XIII sec. - XIII sec. (ampliamento intero bene)

La chiesa fu prolungata nella sua parte anteriore in concomitanza con la costruzione della chiesa superiore, alla fine del XIII secolo.

1574 - 1574 (notizie carattere generale)

Gli atti della visita apostolica di Mons. Camaiani, avvenuta il 6 ottobre 1574, paragonano la chiesa inferiore, o cripta, dove era venerato il corpo di San Terenziano, alle chiese basilicali cimiteriali romane.

1715 - 1715 (notizie carattere generale)

Nel 1715, il 3 settembre, il sepolcro di San Terenziano fu aperto, e le ceneri, raccolte in un reliquiario, dopo la ricognizione furono traslate sotto l’altare della chiesa superiore.

1748 - 1748 (notizie carattere generale)

Dagli atti della visita pastorale del Vescovo di Todi, Mons. Geronimo Formalieri, effettuata il 31agosto 1748, nella "chiesa sotterranea, ornata da un doppio ordine di colonne, che da sempre ispira semplicità e devozione", nella quale "i primi sacerdoti costituenti il capitolo della nascente Chiesa tudertina conducevano vita comune", si apprende che il vescovo sostò presso l'unico altare già sacro al santo fondatore della chiesa diocesana, il quale, dopo la traslazione delle reliquie, fu "intitolato al santo Martire Flacco".

1859 - 1859 (descrizione intero bene)

Un manoscritto del 1859, opera del tuderte Arminio Cori (in "Colligite Fragmenta IV-2012, Edizioni dell'Anthurium, Todi, 2013"), racconta che la Chiesa inferiore di San Terenziano fu in principio un piccolo oratorio, successivamente ampliato nella forma presente. La descrizione dell'impianto, che "guarda verso oriente ed ha un solo altare" continua puntualmente, indicando l'esistenza di tre navate coperte a volta sostenute da dodici colonne, dieci delle quali in travertino, due in marmo bianco, con "pavimento lastricato a grandi lastre di travertino" e con quattro sole piccole finestre, collocate "due nel prospetto anteriore e due di fronte alle dette nel prospetto esteriore".

1920 - 1931 (restauro interno)

Come testimoniato anche da una epigrafe collocata nella muratura della chiesa, l'interno dell'edificio fu restaurato tra il 1920 ed il 1931, insieme alla torre campanaria, per iniziativa del Vescovo Aloisio Zaffarami.

1955 - 1960 (restauro intero bene)

La chiesa fu poi interessata da un nuovo intervento di restauro e risanamento dell'aula liturgica, promosso dal Parroco Don Leonello Granocchia, nella seconda metà degli anni '50 del secolo scorso.

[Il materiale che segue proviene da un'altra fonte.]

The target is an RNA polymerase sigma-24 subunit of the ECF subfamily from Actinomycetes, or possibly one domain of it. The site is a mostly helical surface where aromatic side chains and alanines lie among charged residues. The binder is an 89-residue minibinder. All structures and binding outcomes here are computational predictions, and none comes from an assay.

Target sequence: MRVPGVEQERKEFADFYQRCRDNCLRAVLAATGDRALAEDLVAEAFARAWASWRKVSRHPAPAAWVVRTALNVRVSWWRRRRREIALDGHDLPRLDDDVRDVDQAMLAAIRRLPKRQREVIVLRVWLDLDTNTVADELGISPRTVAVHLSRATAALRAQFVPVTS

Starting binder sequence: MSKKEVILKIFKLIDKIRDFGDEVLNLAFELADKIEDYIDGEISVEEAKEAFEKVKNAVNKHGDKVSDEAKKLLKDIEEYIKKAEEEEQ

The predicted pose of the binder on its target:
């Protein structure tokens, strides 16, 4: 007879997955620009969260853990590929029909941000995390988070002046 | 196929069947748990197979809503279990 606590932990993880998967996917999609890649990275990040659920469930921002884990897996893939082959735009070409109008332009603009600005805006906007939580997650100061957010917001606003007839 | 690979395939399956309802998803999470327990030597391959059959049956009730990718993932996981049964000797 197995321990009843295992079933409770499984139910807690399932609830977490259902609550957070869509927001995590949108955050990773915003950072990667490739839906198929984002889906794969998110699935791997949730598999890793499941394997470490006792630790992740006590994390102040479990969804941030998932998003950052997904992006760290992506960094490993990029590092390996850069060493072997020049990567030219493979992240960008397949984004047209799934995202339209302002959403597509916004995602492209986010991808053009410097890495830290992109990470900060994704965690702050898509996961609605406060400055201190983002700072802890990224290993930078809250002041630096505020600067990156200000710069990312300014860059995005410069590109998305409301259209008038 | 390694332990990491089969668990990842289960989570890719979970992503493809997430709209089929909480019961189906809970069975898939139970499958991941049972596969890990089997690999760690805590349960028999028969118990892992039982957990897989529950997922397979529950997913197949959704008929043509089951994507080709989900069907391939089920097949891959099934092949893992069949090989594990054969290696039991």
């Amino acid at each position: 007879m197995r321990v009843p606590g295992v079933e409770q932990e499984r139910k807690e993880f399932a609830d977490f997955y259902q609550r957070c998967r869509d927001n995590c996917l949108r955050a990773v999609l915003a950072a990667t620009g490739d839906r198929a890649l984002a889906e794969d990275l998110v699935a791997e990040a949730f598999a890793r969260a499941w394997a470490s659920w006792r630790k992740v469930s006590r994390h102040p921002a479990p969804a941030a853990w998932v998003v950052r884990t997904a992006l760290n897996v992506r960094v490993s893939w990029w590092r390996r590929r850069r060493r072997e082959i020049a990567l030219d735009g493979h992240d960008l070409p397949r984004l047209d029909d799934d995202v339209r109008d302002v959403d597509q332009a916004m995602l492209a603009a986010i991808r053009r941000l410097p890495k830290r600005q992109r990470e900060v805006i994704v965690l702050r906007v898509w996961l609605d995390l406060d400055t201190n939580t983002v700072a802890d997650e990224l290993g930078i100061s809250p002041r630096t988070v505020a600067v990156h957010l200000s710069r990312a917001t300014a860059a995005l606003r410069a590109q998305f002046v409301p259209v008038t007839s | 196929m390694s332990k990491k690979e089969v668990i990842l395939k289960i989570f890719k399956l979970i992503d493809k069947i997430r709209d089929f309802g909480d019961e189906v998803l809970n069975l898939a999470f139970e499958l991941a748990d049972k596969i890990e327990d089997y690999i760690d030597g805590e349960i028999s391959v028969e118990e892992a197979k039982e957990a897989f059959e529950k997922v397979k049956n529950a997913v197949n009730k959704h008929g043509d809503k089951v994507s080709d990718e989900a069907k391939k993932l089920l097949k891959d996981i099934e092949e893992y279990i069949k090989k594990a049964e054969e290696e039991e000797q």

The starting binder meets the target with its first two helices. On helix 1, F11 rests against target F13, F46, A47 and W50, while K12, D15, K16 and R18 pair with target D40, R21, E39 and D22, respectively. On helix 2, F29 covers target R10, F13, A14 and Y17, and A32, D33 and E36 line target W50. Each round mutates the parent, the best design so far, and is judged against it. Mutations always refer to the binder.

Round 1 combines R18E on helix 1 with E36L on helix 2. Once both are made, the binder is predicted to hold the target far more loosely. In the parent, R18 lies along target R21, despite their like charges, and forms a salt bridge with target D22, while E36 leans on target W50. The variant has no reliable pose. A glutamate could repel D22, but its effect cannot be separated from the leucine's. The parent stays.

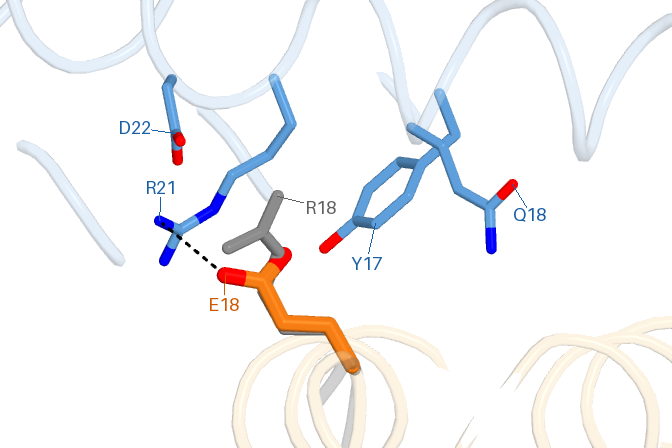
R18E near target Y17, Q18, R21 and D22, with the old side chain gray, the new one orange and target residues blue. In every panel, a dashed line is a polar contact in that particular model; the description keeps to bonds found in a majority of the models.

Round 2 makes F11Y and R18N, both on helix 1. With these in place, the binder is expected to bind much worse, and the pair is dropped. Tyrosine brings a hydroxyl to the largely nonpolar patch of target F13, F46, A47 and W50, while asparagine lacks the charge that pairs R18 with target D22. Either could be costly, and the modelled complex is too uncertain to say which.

Le origini del borgo, identificato con il termine di "luogo pietroso" per via dell'abbondanza di cave di travertino e pietra calcarea, risalgono all'età romana, I secolo d.C. Durante l'Impero di Adriano vi furono traslate le spoglie di Terenziano, martire e primo vescovo di Todi, fatto uccidere insieme a Flacco per volere dell'imperatore: da quel momento, l'altopiano Petroso prese il nome di San Terenziano. La Chiesa di San Terenziano, posta all'interno del castello, pievania di un vasto territorio dipendente dal Capitolo tuderte e tradizionalmente identificata con la prima Cattedrale di Todi, rappresenta un esempio non comune di chiesa disposta su due livelli: l’inferiore risalente al secolo XI, dedicata ai Santi Terenziano e Flacco, eretta in stile romanico su un precedente impianto paleocristiano, dove fu collocato il sarcofago con le spoglie del Santo, la superiore costruita alla fine del ‘200. L'impianto della chiesa inferiore, in pietra a facciavista, è diviso in tre navate, coperte con volte a crociera, intonacate nei primi decenni del secolo scorso, scandite da sottarchi, terminanti in altrettante absidi semicircolari, contenute nello spessore della muratura, con presbiterio sollevato di un solo gradino. Le colonne ed i pilastri su cui poggia la copertura, inclusi i capitelli ed i pulvini, sono realizzati con materiali di spoglio; fregi classici sono inseriti anche nelle murature laterali. Lungo la parete sinistra si trova l'apertura che conduce alla grotta con il sarcofago di San Flacco, mentre quello ormai vuoto di San Terenziano è collocato poco distante, sullo stesso lato del presbiterio. L'accesso al tempio, non un vero e proprio prospetto anteriore, avviene al di sotto della rampa di accesso alla chiesa superiore, attraverso un semplice portale in legno aperto sulla parete in pietra.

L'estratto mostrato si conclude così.